可以肯定,对于远征金三角的克钦勇士来说,这个夜晚绝对是一个灾难的开始,擅长使用弓箭、长刀和火药枪的部落民族头次被现代战争的阴影笼罩,就像他们祖先流传的神话故事:勇士还没有看见魔鬼,就被天上掉下的雷电莫名其妙炸上天。
度过一个不眠之夜,克钦战士怀着复仇和消灭敌人的万丈怒火,开始登上竹筏向东岸进攻。这天天气很好,空气好像过滤一样清澈透明,把昨夜的噩梦留在黑暗中。太阳明晃晃地从山头露出脸来,第一抹跃动的阳光猛地投射下来,于是两岸参差的树木和打着旋的浑浊江面一下子就燃烧起来。阵地上的人们看得很清楚,那些像蚂蚁一样蠕动的克钦人离开江岸,竹筏扎得很大,很结实,人蹲在竹筏上,互相拉得很紧,像一些摇摇欲坠的货物。艄公站着撑篙,由于江水湍急,竹筏先沿江岸往上游撑一段,然后再顶着水流摇摇晃晃地向对岸冲来。
雷雨田问段希文:“再来几炮,将竹筏炸沉?”
段希文摇头道:“杀鸡焉用牛刀。天气这样好,我看来一场比赛如何?……传我的命令,各连、排射手,三人一组,专打撑篙掌舵的。击中一个目标奖两块大洋,空枪者受罚。我当裁判。”
命令传达下去,射手个个使出看家本领。随着一声声枪响,步枪子弹拖着长长哨音飞向目标,那些绷直身体的艄公船夫一时间好像弹断的琴弦,纷纷中弹落水。
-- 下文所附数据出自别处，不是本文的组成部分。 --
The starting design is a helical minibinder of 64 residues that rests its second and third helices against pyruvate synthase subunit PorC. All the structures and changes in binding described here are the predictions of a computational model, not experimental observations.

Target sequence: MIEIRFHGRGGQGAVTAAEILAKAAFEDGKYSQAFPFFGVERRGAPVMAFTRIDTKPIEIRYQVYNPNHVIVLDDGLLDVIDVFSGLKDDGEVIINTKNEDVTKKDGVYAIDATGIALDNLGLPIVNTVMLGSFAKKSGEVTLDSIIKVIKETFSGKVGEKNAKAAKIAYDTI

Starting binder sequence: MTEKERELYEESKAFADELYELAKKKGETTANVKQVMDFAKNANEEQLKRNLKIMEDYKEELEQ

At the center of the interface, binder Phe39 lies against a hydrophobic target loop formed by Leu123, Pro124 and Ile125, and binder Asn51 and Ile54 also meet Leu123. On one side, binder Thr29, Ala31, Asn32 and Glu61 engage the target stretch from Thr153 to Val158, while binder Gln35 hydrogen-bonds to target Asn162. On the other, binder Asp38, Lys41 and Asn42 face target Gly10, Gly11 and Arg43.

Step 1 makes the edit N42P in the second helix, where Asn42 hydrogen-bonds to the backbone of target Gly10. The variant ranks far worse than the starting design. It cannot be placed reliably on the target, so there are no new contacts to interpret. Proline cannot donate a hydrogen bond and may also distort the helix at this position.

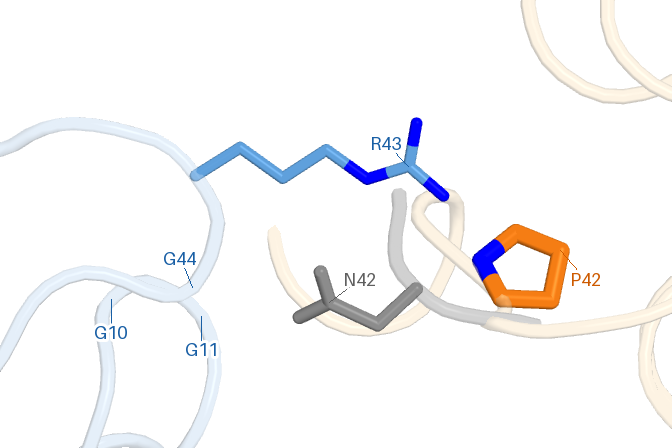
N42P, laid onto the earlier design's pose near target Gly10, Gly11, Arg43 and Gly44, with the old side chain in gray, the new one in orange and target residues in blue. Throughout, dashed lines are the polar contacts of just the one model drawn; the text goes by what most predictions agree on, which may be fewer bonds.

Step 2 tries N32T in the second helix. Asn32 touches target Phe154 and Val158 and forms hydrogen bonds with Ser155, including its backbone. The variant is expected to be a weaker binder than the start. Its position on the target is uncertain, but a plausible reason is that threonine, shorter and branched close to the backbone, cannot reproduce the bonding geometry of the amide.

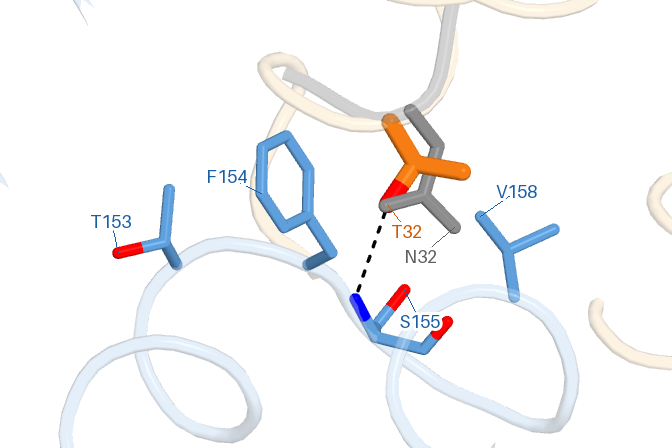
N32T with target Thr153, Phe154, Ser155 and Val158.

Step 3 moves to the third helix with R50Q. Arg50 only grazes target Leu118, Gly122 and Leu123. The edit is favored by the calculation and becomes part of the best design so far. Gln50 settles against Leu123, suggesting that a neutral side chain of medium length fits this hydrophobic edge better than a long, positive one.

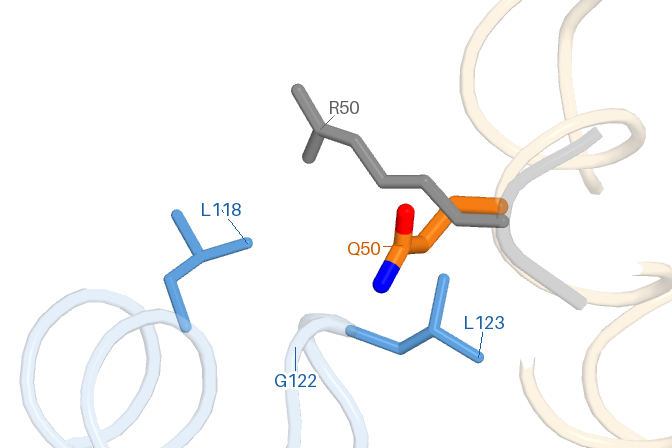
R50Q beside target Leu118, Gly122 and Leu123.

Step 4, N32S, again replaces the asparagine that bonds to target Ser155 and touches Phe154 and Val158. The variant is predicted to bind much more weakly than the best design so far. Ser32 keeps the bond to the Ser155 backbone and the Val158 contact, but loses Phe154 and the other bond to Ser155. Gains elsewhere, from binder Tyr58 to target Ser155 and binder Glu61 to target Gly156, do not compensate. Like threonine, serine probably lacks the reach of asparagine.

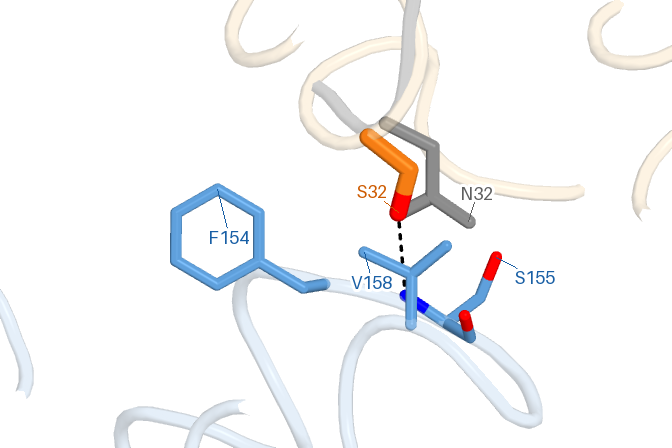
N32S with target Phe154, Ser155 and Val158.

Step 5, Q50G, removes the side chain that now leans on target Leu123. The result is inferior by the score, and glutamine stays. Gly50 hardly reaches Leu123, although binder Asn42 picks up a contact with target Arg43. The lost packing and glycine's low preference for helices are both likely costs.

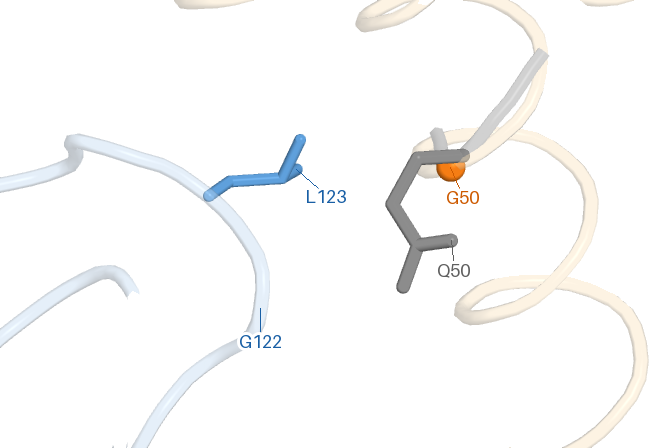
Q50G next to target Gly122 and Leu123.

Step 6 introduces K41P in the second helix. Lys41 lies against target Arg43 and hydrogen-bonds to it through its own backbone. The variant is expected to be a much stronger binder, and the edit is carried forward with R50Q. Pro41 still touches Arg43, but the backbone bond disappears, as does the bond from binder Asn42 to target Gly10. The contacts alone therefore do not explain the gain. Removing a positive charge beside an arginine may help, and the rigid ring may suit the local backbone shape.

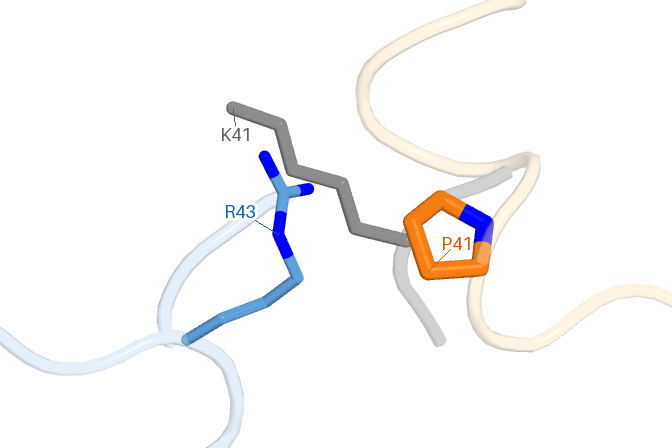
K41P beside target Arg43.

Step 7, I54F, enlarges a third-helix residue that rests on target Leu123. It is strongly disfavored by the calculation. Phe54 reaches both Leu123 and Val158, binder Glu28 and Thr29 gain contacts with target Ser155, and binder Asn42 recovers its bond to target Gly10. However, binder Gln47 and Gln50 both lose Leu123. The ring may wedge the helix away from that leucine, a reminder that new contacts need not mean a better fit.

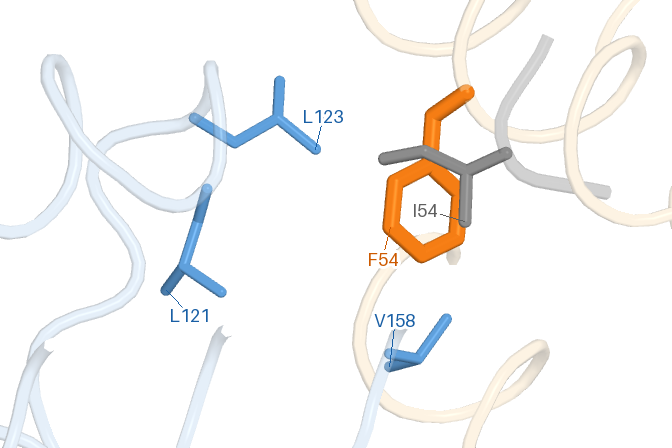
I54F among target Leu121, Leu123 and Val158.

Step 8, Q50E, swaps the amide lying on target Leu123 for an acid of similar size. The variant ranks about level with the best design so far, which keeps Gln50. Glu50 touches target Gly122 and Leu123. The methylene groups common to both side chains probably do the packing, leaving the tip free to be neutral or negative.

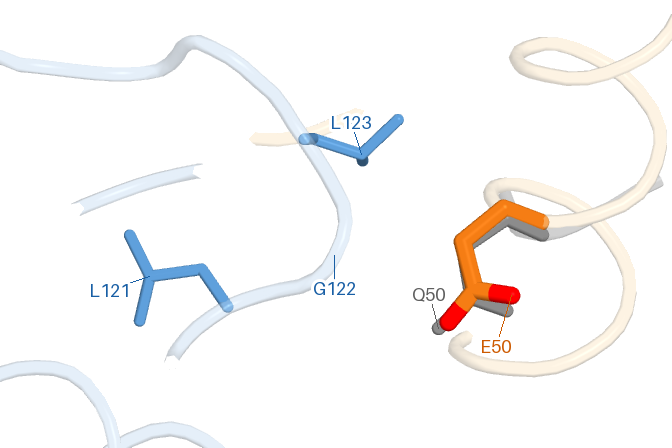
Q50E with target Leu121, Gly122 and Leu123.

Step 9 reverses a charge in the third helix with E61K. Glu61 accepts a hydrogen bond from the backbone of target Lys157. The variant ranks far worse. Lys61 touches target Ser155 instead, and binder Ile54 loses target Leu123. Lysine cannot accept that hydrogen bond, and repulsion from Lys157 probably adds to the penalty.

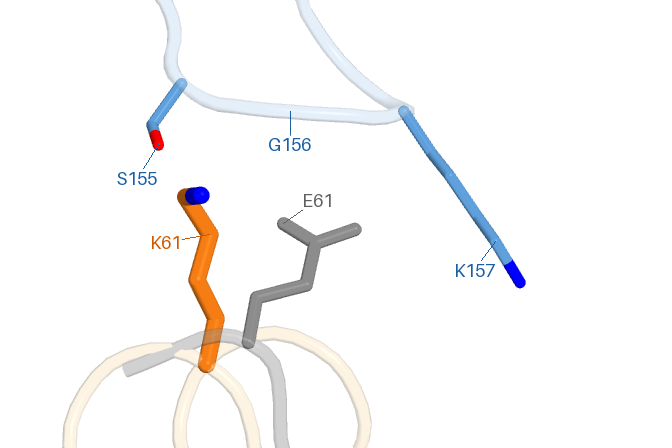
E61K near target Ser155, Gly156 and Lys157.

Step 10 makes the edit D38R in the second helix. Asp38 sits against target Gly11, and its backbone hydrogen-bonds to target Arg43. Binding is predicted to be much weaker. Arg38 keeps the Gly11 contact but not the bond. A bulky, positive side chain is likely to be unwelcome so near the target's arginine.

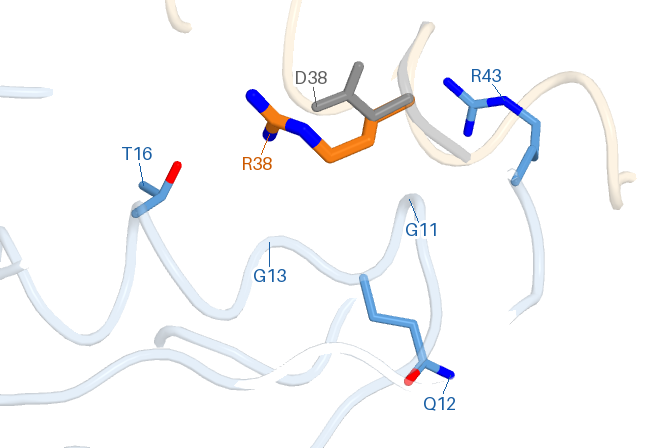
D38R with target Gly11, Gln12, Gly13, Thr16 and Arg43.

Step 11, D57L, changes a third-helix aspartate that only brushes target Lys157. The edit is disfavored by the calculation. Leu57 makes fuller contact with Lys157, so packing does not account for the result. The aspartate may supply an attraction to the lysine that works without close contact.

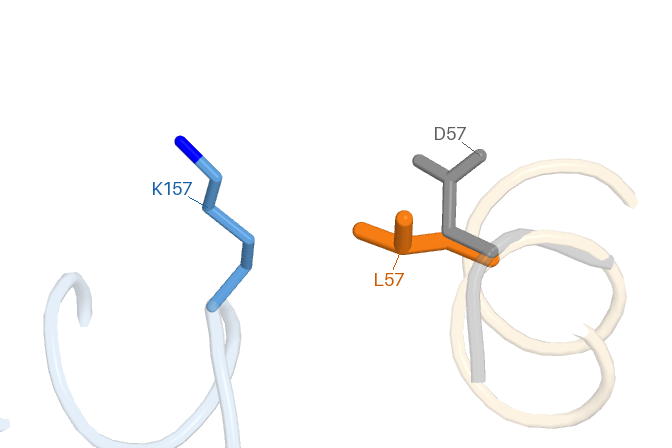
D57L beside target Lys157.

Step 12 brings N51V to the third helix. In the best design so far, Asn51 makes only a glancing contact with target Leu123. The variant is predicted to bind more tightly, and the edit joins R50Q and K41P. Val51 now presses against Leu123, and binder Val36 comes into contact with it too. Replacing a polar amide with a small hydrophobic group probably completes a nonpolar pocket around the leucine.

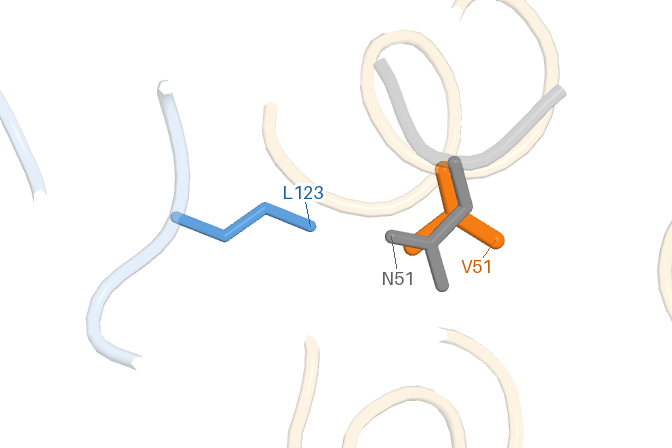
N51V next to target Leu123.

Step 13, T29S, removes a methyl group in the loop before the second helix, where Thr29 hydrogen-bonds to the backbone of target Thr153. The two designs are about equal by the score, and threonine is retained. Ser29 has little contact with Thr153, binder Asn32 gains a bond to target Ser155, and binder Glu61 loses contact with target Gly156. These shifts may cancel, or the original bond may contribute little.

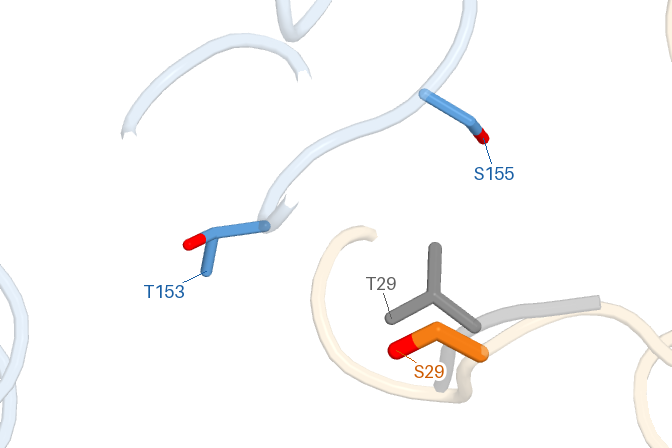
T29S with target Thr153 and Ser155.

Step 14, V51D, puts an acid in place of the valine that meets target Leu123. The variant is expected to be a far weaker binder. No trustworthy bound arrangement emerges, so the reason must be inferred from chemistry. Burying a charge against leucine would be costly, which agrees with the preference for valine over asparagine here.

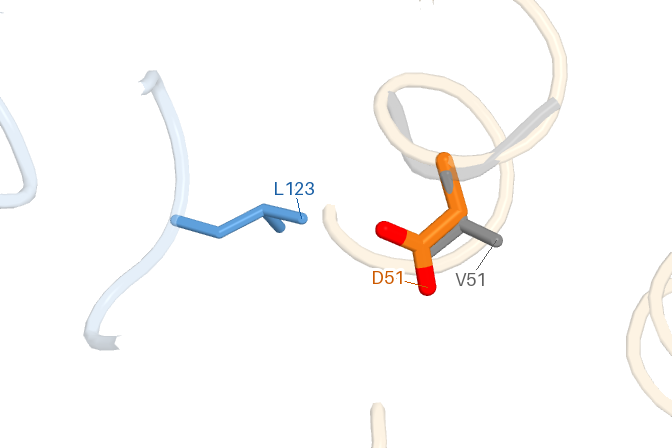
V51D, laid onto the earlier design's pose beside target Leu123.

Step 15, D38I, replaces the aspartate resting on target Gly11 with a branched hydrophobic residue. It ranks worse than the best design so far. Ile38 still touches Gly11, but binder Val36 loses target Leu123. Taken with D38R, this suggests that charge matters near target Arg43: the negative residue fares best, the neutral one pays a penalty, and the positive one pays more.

竹筏无人撑篙掌舵,就像失控飞机一样在江面上打着旋,或被江水掀翻,或飞快冲往下游。可怜的克钦人本是山地民族,个个都是旱鸭子,他们逞雄于大山树林,水性却一窍不通。高山峡谷中的萨尔温江水来自雪山,水冷彻骨,即使谙熟水性的人也难以泅渡,何况秤砣般的克钦人?翻滚的江水转瞬间就吞没竹筏,抹去竹筏上的人群。不多一会儿,江水依然,竹筏和勇士无影无踪。
相持数天,克钦大军被江水阻挡,尽管总部十万火急催促前进,缅军还派飞机来扔了几回炸弹,但是天堑就是天堑,除非你长了翅膀会飞。有几次克钦兵试图另寻偷渡地点,但是老谋深算的段希文棋先一着,派部队严密布防,无懈可击。
克钦首领只好下令安营扎寨,躲在炮火射程以外与汉人军队隔江对峙。
6
残酷的决战在拉牛山口展开。
拉牛山绵延百里,亘横在孟萨坝子与萨尔温江之间,形成一道阻挡进攻者通向胜利脚步的天然屏障。对战争双方来说,拉牛山是决定胜负的关键所在。李国辉必须在这里阻滞敌人,保卫孟萨总部,等待主力到达决战。对于雇佣军来说,前有高山,后有大江,这是一个危险的井底,他们必须尽快攻克拉牛山,占领孟萨,才能跳出困境,争取主动。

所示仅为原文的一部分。